UPTOWN — Early Tuesday evening, both candidates in the race for 49th Ward alderman called it a “nail-biter.” They weren’t wrong.
With all the ward’s precincts reporting and 13,361 ballots counted, only 23 votes separated Ald. James Cappleman (46th) and scientist Marianne Lalonde. Cappleman has the slight edge, but with mail-in ballots still coming in, it’s a tenuous one.
The official numbers (so far): Cappleman 6,692, Lalonde 6,669.
“This will definitely come down to mail-in ballots,” said Cappleman on Tuesday. “Aren’t elections fun?”
Cappleman, surrounded by supporters, watched the election returns come in throughout the evening. The evening ended in anticlimactic fashion with Cappleman telling supporters they would have to keep waiting.
The Chicago Board of Elections has seen record numbers of mail-in ballots this year. Voters are increasingly deciding to perform their civic duty from the comfort and privacy of their own home.
The board received nearly 3,000 applications for mail-in ballots in the 46th ward. With that many mail-in ballots left to count there are certainly enough potential votes for Lalonde to leapfrog Cappleman.
But just how many potential votes are left to be counted? “It’s impossible to speculate,” said Chicago Board of Elections spokesman Jim Allen.
Each valid mail-in ballot still needs to be counted. And the board will continue to receive ballots in the coming weeks.
As long as a mail-in ballot is postmarked by April 2, it has until April 16 to arrive at the Chicago Board of Elections office to be valid.
There are also provisional ballots to consider. Because Chicago has same day registration voting, voters who registered at the polling place need to have their information verified in order for their vote to count.
The board of elections will begin verifying provisional ballots as soon as April 5.
Election officials hope to be able to issue proclamations of the official results as soon as April 18. In other words, both Cappleman and Lalonde will have to wait until then to determine who will be the alderman of the 46th ward for the next four years.

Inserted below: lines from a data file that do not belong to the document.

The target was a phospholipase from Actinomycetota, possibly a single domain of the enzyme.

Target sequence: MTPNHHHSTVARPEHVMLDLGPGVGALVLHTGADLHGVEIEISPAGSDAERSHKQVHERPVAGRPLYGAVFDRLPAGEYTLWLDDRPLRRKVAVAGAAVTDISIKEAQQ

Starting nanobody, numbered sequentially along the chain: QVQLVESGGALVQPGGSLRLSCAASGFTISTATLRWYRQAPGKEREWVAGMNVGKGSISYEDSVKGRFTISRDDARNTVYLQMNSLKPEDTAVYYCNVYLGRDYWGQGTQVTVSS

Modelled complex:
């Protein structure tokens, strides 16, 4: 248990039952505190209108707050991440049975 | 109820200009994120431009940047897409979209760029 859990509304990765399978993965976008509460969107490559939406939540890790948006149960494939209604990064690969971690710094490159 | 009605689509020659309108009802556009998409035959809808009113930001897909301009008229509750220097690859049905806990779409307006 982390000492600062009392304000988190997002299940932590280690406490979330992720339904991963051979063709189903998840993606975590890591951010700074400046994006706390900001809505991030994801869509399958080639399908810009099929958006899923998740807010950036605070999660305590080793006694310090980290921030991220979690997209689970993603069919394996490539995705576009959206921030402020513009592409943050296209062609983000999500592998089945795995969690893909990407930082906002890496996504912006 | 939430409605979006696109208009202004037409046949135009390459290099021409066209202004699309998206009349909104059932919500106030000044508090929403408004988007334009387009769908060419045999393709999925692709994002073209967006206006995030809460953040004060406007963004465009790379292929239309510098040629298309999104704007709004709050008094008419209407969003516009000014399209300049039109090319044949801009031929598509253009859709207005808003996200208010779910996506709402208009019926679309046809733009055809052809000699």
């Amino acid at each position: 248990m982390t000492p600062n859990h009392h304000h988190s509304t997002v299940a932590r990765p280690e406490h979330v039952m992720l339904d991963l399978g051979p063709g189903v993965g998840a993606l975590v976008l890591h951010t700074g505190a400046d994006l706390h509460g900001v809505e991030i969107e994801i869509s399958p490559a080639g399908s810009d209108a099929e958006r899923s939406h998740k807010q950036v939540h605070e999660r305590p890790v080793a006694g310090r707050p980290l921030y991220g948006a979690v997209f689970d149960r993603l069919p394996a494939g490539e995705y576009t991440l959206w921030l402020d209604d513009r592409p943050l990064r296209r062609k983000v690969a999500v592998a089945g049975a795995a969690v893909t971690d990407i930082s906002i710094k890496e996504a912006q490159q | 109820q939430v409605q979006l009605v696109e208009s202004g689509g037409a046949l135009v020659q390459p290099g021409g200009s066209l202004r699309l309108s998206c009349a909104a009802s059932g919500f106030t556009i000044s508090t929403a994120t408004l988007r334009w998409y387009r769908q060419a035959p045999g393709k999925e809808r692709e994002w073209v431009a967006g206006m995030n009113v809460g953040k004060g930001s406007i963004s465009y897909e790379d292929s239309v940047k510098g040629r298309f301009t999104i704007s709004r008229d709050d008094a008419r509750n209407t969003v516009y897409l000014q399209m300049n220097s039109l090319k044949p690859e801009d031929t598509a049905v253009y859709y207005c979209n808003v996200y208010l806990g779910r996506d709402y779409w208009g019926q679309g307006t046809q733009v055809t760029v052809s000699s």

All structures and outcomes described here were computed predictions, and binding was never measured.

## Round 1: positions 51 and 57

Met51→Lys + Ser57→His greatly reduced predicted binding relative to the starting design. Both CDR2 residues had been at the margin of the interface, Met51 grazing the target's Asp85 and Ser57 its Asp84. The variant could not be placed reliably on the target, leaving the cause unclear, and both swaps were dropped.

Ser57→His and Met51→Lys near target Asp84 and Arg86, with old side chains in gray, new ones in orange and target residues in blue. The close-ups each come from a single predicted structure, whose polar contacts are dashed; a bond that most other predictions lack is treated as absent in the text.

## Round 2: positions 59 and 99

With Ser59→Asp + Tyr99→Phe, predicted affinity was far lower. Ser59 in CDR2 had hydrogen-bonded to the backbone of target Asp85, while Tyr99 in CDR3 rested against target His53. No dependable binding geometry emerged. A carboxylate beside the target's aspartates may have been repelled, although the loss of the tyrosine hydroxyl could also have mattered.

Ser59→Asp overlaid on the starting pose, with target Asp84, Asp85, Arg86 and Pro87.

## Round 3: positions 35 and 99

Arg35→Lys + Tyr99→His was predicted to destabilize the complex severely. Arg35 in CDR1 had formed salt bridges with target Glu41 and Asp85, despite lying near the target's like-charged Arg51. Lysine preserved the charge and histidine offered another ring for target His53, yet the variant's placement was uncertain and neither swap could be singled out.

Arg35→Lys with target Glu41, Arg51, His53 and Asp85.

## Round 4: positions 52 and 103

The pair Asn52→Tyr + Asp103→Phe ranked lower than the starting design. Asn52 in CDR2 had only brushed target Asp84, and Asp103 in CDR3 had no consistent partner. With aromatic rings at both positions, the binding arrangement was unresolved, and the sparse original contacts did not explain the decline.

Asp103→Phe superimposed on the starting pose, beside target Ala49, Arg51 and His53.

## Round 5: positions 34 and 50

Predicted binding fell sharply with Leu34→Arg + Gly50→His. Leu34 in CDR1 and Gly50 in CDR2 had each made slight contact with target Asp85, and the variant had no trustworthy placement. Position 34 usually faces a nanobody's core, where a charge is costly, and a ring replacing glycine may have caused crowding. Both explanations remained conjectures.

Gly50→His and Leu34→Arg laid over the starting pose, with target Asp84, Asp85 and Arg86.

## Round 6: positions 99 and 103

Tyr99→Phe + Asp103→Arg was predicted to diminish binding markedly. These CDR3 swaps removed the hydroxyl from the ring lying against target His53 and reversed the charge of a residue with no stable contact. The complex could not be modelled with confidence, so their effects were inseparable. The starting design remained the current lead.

Cappleman acknowledged he had never been involved in a race as close as the one he finds himself in now.
With the margins being so razor thin, it’s possible Lalonde could decide to file for a recount. Allen said that under election law, Lalonde has five days after the election to file a request for a recount.
Lalonde could not be reached for comment Wednesday.

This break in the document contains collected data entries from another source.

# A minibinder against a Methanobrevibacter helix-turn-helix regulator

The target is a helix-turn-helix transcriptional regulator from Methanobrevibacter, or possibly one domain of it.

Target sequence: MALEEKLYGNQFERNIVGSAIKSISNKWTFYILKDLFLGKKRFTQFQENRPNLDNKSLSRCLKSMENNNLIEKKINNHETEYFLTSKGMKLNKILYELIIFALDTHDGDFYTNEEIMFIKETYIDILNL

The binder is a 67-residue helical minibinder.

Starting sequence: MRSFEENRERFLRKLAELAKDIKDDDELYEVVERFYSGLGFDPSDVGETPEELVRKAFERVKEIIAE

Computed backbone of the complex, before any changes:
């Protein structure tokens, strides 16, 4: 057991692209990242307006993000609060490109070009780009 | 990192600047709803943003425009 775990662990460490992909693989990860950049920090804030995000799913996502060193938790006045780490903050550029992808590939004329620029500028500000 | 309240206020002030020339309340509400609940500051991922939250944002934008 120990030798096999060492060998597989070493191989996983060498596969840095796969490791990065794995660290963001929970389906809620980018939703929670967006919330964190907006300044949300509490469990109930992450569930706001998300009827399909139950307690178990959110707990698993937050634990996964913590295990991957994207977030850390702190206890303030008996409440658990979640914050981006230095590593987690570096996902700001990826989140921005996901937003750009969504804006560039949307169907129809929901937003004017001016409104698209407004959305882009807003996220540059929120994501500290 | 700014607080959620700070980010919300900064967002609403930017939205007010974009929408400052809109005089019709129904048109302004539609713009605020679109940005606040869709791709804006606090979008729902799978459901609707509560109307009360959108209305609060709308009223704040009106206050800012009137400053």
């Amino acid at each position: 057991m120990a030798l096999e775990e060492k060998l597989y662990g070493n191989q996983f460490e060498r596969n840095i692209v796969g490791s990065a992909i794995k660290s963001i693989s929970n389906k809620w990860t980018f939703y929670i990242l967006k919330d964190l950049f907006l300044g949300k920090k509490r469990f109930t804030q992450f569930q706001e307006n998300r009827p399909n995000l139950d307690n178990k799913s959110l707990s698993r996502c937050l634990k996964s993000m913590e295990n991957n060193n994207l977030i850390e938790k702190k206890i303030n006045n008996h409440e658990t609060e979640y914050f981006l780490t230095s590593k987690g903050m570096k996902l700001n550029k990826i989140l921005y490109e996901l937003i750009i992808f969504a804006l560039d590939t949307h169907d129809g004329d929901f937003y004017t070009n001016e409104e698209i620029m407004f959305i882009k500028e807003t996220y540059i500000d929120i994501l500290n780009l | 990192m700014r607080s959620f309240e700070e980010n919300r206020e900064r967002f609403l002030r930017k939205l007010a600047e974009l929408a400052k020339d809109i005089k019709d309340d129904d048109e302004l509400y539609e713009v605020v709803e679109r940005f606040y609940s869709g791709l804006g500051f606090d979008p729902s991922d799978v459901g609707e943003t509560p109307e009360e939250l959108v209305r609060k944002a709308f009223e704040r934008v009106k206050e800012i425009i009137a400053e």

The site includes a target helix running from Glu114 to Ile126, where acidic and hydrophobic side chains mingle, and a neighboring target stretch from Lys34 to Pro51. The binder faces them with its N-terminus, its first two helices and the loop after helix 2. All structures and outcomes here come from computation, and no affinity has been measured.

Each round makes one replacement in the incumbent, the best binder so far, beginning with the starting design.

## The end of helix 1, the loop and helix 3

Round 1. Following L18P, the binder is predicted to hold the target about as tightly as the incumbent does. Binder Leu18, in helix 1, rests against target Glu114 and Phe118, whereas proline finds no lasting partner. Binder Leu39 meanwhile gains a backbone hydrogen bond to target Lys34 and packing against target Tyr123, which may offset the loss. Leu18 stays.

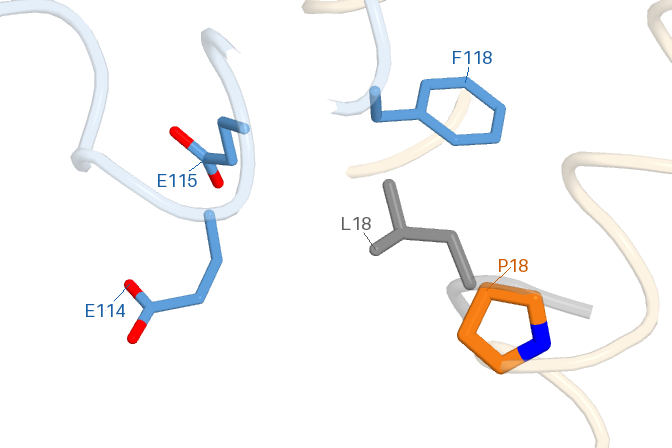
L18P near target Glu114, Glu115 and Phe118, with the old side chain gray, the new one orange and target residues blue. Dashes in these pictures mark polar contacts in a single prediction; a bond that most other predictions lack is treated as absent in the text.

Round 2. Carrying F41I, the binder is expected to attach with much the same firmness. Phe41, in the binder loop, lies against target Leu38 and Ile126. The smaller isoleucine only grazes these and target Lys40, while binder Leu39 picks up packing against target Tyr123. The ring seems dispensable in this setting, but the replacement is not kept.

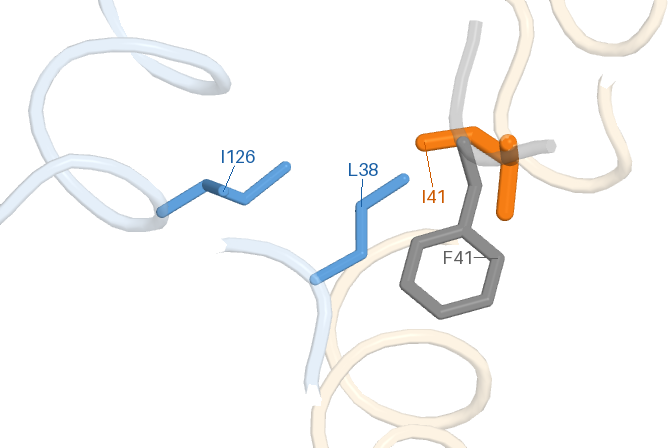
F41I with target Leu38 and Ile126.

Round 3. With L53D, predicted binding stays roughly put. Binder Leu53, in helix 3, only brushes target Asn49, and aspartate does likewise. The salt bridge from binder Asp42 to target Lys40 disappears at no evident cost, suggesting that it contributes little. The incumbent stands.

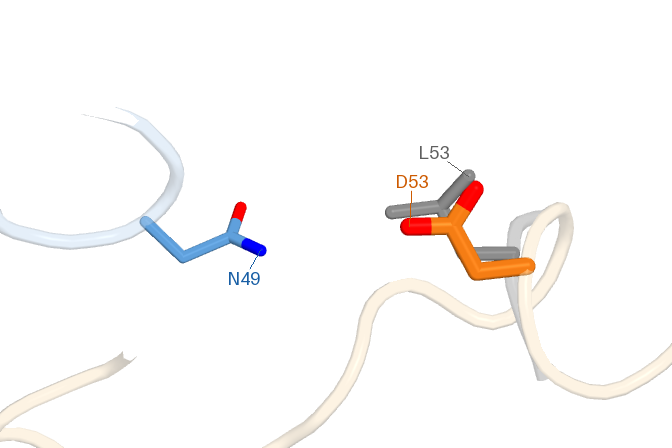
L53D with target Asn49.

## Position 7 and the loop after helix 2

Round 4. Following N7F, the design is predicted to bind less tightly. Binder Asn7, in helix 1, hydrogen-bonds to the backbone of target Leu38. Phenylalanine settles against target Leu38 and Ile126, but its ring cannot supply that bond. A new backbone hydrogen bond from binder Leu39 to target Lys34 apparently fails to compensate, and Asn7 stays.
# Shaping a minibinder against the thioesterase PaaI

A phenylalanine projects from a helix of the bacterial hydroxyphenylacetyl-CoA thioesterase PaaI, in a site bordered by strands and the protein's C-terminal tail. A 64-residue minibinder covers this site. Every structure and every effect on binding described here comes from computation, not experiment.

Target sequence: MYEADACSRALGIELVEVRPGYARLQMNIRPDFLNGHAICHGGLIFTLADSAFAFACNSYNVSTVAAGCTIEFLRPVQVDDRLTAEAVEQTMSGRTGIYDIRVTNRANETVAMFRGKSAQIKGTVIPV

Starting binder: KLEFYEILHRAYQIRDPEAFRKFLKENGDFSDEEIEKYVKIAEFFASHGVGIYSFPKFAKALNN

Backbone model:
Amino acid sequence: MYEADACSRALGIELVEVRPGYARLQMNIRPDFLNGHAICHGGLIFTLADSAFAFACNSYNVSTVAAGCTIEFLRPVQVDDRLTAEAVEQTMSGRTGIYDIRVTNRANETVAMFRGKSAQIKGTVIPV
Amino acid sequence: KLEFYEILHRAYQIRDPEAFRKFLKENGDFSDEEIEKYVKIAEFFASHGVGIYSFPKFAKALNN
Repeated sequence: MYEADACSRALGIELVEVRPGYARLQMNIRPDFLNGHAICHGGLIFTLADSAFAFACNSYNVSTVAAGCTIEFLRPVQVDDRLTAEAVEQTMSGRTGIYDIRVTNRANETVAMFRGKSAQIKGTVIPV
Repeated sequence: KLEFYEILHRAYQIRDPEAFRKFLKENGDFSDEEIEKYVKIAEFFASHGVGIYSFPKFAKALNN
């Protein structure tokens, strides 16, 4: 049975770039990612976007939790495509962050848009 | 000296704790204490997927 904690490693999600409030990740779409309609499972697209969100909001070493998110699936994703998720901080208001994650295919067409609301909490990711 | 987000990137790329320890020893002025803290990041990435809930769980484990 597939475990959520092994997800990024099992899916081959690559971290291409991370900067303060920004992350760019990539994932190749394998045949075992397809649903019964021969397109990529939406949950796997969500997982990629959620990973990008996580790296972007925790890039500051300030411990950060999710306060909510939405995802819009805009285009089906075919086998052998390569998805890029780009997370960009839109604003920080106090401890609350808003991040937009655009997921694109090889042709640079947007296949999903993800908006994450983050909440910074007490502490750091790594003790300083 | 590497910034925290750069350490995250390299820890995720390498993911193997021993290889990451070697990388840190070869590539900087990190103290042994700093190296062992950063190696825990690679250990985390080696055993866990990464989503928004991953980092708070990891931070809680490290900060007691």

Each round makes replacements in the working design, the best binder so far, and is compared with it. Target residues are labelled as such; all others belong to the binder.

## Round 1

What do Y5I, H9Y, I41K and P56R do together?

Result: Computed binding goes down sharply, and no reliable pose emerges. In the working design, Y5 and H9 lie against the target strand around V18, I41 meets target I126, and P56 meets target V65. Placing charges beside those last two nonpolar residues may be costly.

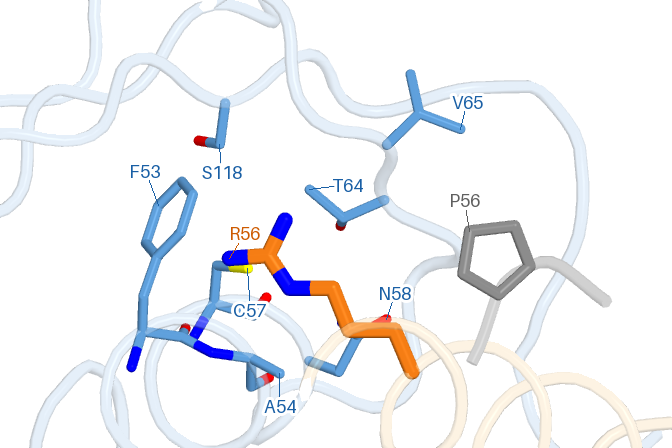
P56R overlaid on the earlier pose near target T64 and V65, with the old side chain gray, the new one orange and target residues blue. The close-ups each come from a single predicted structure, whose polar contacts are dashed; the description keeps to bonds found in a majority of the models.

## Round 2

If Cappleman wins, he hinted it could be his last term.
“Everybody is different, but for me, three terms would probably be enough,” he said Tuesday.
The alderman said when he leaves politics, his heart lies in volunteer work. He particularly noted an interest in suicide prevention. Cappleman lost his father to suicide and said it is a cause that is close to his heart.
For now, both candidates will have to keep waiting, each hoping the bulk of their supporters elected to vote by mail.